When I was little, I remember seeing boys or men dig in a large drink machine filled with ice and many glass bottles of soft drinks.
They usually selected a Coca-Cola and bet on whose bottle was bottled the farthest away. The one bottle farthest away won and the loser had to pay for the nickel drink.
It was fun just to see where the drinks were bottled. And my first association with Hinesville was when I saw the name on the bottom of the green Coke bottle.
There was a Coke bottling plant in Darien down in McIntosh County in 1915. It stayed there four years and then moved to Hinesville in 1919 and became the Hinesville Coca-Cola Bottling Co.
The folks around here used to say that the reason the plant moved here was because of the excellent spring water that flowed near the plant.

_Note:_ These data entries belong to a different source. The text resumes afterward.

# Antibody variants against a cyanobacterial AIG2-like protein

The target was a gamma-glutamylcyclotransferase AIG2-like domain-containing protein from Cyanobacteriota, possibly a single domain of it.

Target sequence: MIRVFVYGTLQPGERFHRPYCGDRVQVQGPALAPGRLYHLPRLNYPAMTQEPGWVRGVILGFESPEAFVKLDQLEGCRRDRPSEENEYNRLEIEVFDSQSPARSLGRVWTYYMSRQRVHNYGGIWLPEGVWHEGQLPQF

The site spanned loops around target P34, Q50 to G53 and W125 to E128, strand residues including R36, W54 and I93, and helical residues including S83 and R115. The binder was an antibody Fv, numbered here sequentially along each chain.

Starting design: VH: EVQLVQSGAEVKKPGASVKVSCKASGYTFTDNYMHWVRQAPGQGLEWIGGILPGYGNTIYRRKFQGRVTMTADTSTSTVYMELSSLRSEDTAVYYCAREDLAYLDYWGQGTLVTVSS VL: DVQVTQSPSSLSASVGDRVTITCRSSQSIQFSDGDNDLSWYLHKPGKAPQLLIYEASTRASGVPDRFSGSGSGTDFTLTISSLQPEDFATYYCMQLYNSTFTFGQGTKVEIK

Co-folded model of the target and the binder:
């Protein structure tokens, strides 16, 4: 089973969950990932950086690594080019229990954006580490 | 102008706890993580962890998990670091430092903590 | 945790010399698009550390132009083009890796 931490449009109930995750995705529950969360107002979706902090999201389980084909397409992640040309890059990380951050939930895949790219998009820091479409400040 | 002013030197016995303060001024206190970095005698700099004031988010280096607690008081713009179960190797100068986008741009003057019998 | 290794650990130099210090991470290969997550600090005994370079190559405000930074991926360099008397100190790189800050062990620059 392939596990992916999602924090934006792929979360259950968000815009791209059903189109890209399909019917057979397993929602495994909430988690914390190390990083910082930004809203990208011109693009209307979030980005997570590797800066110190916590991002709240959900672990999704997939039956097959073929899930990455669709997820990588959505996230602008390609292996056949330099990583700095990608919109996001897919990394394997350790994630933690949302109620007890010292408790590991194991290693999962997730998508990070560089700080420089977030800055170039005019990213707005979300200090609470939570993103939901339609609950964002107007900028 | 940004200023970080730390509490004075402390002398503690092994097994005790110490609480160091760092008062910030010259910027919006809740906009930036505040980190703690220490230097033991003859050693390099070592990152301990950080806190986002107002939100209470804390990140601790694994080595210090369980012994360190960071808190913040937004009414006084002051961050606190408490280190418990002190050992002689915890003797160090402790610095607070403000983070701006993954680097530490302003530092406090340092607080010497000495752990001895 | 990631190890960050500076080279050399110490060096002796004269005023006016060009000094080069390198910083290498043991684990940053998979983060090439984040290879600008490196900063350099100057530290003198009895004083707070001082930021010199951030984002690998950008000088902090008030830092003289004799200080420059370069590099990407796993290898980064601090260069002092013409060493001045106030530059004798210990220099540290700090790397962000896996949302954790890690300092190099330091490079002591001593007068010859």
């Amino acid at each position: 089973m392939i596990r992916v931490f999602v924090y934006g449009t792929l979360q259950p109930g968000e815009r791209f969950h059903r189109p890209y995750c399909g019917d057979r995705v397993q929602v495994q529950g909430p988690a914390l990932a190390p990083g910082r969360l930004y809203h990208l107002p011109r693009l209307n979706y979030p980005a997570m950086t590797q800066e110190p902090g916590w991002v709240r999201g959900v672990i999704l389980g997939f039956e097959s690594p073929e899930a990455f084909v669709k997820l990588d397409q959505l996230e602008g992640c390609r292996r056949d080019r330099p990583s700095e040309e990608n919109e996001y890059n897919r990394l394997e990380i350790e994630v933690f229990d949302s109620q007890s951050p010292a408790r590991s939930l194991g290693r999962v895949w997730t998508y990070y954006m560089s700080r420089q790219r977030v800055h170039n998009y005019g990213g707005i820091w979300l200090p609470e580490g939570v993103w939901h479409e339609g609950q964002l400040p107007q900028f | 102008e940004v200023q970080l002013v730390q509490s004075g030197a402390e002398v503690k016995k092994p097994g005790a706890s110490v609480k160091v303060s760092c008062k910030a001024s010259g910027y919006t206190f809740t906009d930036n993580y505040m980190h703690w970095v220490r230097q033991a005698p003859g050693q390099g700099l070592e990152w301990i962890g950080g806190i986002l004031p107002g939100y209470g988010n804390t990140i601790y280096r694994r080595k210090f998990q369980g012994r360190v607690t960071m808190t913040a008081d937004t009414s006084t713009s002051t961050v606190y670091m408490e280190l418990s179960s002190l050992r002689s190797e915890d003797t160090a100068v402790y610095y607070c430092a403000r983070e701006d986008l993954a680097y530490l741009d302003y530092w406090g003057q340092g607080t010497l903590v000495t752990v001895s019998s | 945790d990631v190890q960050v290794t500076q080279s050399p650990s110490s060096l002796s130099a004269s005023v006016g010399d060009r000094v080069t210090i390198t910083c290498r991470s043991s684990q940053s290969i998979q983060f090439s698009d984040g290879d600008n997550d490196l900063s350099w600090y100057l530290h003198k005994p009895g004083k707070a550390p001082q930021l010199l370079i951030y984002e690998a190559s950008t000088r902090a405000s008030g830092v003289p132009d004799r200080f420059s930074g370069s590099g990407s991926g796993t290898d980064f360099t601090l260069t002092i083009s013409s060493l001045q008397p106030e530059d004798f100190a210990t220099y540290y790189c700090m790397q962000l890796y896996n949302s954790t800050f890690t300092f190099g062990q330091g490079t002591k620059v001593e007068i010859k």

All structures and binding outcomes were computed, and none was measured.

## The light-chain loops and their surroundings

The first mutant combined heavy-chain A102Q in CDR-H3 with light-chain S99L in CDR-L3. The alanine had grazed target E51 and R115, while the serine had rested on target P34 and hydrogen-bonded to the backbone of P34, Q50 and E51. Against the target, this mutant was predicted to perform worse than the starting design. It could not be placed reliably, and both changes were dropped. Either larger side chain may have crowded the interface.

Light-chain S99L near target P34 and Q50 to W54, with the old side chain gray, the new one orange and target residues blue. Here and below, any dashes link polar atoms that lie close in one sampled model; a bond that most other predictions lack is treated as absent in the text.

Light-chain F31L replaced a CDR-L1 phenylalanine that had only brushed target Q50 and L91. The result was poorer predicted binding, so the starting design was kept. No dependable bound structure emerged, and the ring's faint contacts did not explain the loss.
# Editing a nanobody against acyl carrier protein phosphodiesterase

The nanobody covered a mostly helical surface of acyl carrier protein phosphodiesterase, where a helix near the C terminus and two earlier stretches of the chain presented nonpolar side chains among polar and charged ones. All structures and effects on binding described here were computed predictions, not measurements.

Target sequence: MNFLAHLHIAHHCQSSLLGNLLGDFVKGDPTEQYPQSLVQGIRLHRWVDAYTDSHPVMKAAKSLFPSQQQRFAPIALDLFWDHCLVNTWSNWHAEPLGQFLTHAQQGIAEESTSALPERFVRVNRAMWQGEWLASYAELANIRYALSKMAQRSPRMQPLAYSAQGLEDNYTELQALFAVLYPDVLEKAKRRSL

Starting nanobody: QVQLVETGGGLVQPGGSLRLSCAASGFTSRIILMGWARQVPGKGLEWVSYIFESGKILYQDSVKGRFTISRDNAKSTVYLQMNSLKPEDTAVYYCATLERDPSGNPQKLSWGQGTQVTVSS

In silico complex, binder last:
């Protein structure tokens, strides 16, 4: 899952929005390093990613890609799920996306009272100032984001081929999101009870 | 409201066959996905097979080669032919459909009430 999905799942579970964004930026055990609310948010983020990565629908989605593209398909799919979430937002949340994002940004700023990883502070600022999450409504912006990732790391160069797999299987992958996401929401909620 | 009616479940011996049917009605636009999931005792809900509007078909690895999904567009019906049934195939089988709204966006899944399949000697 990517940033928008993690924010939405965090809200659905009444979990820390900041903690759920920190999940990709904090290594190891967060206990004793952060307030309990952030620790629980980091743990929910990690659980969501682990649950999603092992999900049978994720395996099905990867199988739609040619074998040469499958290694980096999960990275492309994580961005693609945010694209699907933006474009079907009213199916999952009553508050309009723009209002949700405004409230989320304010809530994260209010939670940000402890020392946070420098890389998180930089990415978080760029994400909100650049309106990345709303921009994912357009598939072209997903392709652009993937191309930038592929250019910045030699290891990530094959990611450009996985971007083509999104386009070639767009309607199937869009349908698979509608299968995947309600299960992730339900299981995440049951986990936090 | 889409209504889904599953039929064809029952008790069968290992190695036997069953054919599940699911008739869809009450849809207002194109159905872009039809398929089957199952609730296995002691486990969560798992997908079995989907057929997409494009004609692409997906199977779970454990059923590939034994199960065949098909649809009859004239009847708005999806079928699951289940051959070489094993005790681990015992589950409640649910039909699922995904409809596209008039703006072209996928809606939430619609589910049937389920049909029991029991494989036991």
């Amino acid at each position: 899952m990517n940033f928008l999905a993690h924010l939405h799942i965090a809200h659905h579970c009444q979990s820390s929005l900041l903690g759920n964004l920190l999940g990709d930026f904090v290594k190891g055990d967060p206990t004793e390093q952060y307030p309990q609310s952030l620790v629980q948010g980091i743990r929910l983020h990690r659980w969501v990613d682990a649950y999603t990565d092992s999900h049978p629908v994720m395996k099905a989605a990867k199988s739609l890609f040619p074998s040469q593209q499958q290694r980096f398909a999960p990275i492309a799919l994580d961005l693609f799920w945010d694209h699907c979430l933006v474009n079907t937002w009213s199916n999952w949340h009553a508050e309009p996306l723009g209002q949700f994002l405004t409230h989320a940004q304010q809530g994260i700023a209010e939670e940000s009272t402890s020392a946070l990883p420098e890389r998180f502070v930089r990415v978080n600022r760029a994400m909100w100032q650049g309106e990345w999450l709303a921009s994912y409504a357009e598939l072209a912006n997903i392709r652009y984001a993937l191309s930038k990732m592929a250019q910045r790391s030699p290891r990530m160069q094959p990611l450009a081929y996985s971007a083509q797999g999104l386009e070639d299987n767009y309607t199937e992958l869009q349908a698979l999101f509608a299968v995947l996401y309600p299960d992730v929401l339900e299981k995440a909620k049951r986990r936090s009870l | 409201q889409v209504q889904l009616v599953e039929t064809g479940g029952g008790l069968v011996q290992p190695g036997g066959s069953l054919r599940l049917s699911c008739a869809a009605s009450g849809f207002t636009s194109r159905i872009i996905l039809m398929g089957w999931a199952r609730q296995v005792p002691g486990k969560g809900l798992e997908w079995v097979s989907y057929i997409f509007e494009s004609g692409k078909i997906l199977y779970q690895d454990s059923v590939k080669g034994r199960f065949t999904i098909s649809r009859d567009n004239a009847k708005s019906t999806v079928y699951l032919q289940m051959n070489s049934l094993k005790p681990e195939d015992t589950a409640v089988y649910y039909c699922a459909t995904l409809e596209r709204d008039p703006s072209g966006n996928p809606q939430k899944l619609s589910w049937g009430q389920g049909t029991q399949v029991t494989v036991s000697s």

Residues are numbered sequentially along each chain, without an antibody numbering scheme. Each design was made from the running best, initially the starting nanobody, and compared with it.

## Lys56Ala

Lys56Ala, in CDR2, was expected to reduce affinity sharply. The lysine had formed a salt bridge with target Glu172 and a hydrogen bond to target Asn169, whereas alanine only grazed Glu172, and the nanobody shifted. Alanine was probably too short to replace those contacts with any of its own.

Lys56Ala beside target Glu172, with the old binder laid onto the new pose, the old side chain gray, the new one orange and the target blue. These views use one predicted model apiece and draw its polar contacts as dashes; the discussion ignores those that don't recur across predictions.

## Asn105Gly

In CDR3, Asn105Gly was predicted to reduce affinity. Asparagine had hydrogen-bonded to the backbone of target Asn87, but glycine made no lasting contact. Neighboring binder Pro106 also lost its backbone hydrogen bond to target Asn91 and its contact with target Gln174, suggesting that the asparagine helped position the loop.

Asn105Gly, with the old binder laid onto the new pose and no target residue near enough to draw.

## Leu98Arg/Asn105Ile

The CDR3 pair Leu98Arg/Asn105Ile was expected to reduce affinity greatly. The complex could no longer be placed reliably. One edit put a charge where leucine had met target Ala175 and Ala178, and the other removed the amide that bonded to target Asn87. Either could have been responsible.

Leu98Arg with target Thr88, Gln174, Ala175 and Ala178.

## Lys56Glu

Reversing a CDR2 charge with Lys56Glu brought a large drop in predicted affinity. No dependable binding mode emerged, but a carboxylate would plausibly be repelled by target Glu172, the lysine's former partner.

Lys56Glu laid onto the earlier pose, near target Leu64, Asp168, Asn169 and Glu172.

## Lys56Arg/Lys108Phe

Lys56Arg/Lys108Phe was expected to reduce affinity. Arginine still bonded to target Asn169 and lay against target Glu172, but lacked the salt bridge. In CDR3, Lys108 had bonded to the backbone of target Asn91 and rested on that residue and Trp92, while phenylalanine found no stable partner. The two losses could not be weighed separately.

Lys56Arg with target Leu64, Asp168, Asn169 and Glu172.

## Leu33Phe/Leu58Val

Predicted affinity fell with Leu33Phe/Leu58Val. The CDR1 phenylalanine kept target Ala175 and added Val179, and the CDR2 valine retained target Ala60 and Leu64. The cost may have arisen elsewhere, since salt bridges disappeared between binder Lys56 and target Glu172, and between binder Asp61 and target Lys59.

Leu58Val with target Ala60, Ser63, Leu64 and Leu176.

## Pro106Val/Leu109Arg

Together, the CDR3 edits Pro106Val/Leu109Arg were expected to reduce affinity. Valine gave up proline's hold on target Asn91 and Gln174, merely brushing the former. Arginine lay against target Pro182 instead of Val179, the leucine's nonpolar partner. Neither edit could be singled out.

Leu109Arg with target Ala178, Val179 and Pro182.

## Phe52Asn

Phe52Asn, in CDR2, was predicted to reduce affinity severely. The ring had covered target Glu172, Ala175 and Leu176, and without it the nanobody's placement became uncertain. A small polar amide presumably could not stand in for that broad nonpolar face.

Some even claimed that you could taste the difference between a coke bottled here and one bottled in another area.
Mr. Jones was the plant manager from 1935-1944 and Jack Waller was manager from 1944-1956.
Barney Rocker, former chairman of the Liberty County School Board, worked in the Savannah bottling plant in 1942.  He took a break and served in the U.S. Navy for two and a half years during World War II.  Upon his return he resumed his position with the plant. He was transferred to the Hinesville plant in 1956 and served as plant manager until he retired in 1989.
Barney served many years on the board of education. He and his wife are still enjoying retirement in Hinesville.
Most of the employees were hired either from Liberty or surrounding counties.  The plant served Liberty, Long and McIntosh counties and parts of Bryan. The plant was in operation until 1991 when it was closed.
Shortly thereafter, The Hinesville Bank (now Heritage Bank) purchased the building and land for use as an operations center.  They have preserved the outside of the building.  This is one of the historic architectures in the city that is still standing beautifully and in use.
The beginning of the world's most well-known drink we know as Coca-Cola, was in Georgia. John S. Pemberton, born in Knoxville, Ga., was a commander in the Confederate Army under Gen. Joe Wheeler.  Later, in 1866, as a pharmacist in Atlanta, he created the first batch of Coke syrup by boiling a batch of herbs, coca leaves and kola nuts in a three-legged pot in his back yard.  He mixed the syrup with tap water and sold it in his drugstore as a non-alcoholic "nerve medicine."
One day a customer with an upset stomach specifically asked him to mix the syrup with fizzy water. Pemberton then realized Coke's potential as a soft drink.  He didn't live to see Coca-Cola become a success. His health began to fail shortly after he created the drink.  He sold the rights to Coke to some druggists for about $350. Pemberton died in 1888 from morphine addiction.
Asa Candler, one of the druggists, came from Villa Rica with $1.75 and later became mayor and millionaire.  Candler bought complete control of the company by 1891 for $2,300. He registered Coca-Cola as a trademark a few years later.
Candler gave most of his interest in the company to his family and in 1919 they sold it for $25 million.  The first Coke sold in a bottle was on March 12, 1894.  The first cans of Coke were sold in 1955.
Coca-Cola had a secret ingredient known to only three people at a time, all Ph.D. engineers.  The secret ingredient is known as "7X" because there are six familiar ingredients.  The three people never fly together.  The secret formula is kept in SunTrust Bank's main vault in Atlanta.
Coca-Cola is now worth billions.  It is said that Atlanta owes its prosperity to Gen. Sherman and Coca-Cola.